Antes de esmiuçar a questão que o STF terá de enfrentar, a partir dos argumentos apresentados pelo contribuinte para questionar a constitucionalidade da CIDE no mencionado RE, cumpre destacar o tratamento conferido a essa contribuição pela Constituição.

A CIDE é tributo que se encontra previsto no art. 149 da Constituição Federal de 1988. De acordo com o mencionado dispositivo legal, compete exclusivamente à União instituir contribuições sociais, de intervenção no domínio econômico e de interesse das categorias profissionais ou econômicas, como instrumento de sua atuação nas respectivas áreas.

Ainda nos termos definidos pela Constituição, deve a instituição da CIDE observar os princípios aplicáveis à instituição tributária, a exemplo do princípio da legalidade e do princípio da anterioridade.

Ou seja, a CIDE é uma espécie de tributo que só pode ser instituída pela União Federal, e que serve de instrumento para intervir no domínio econômico – área normalmente reservada à atuação do mercado e que só pode sofrer atuação do Estado em hipóteses específicas.

2. Qual é a CIDE que está sendo questionada perante o STF?

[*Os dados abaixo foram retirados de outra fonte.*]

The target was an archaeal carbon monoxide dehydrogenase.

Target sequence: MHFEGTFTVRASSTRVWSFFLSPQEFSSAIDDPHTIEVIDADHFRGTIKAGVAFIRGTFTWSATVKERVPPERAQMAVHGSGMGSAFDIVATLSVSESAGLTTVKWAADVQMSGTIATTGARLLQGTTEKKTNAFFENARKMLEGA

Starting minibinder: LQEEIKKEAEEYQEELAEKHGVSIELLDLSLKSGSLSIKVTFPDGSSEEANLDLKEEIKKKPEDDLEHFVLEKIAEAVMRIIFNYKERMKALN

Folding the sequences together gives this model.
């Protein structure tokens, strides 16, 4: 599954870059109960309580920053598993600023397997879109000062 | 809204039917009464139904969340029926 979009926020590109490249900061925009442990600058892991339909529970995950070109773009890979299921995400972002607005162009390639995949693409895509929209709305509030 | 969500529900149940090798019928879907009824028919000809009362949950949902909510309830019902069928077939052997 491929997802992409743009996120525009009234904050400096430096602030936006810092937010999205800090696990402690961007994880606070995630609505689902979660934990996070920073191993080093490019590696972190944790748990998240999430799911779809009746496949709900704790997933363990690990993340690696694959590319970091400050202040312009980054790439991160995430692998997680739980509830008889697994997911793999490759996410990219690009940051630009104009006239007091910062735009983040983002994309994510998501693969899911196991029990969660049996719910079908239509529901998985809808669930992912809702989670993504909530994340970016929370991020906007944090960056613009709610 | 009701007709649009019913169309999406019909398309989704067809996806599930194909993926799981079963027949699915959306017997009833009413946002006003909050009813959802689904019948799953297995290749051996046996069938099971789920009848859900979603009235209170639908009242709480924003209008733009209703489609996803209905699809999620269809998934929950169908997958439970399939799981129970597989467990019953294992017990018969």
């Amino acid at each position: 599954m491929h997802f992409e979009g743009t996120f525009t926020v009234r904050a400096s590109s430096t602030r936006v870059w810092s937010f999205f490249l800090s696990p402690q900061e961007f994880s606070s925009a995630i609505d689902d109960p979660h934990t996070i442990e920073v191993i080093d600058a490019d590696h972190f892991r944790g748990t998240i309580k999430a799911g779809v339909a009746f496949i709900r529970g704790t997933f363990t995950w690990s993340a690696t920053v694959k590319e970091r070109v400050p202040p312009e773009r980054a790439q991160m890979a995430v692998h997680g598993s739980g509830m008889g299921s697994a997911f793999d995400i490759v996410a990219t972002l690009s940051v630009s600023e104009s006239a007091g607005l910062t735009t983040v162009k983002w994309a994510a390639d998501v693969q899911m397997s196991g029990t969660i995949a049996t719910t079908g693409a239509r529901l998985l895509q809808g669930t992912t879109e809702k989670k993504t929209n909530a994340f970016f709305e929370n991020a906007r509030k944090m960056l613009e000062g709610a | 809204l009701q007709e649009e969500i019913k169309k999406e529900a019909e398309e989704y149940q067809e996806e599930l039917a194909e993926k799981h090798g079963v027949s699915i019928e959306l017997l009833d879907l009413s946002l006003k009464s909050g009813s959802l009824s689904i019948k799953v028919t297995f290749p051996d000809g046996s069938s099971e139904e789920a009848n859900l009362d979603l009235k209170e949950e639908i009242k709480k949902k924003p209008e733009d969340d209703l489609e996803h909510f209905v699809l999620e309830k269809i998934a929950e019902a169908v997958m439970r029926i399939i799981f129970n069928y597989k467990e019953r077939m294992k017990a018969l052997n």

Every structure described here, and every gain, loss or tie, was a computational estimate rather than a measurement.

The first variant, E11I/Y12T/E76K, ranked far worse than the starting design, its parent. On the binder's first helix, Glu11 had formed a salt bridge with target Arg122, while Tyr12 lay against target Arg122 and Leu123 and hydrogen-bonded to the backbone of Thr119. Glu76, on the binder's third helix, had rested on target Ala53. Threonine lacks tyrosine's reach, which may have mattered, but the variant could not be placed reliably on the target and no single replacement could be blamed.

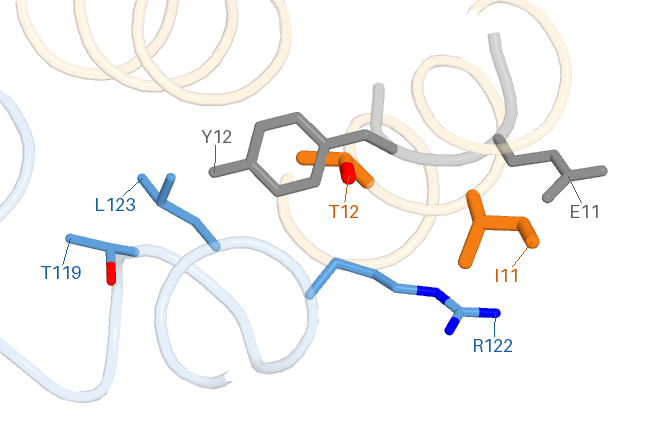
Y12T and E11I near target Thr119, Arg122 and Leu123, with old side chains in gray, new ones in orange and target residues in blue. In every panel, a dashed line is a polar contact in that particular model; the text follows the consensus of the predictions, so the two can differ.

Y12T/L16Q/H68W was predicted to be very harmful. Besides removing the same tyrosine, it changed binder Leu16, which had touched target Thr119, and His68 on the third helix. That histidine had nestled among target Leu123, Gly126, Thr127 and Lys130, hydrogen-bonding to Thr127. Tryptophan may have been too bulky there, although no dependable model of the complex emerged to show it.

A CIDE cuja constitucionalidade está sendo questionada perante o STF é aquela que foi instituída por meio da lei n. 10.168/2000 para atender ao Programa de Estímulo à Interação Universidade-Empresa para o Apoio à Inovação. O objetivo principal do mencionado Programa é estimular o desenvolvimento tecnológico brasileiro, mediante programas de pesquisa científica e tecnológica cooperativa entre universidades, centros de pesquisa e o setor produtivo. A CIDE, nessa hipótese, é conhecida como CIDE-royalties.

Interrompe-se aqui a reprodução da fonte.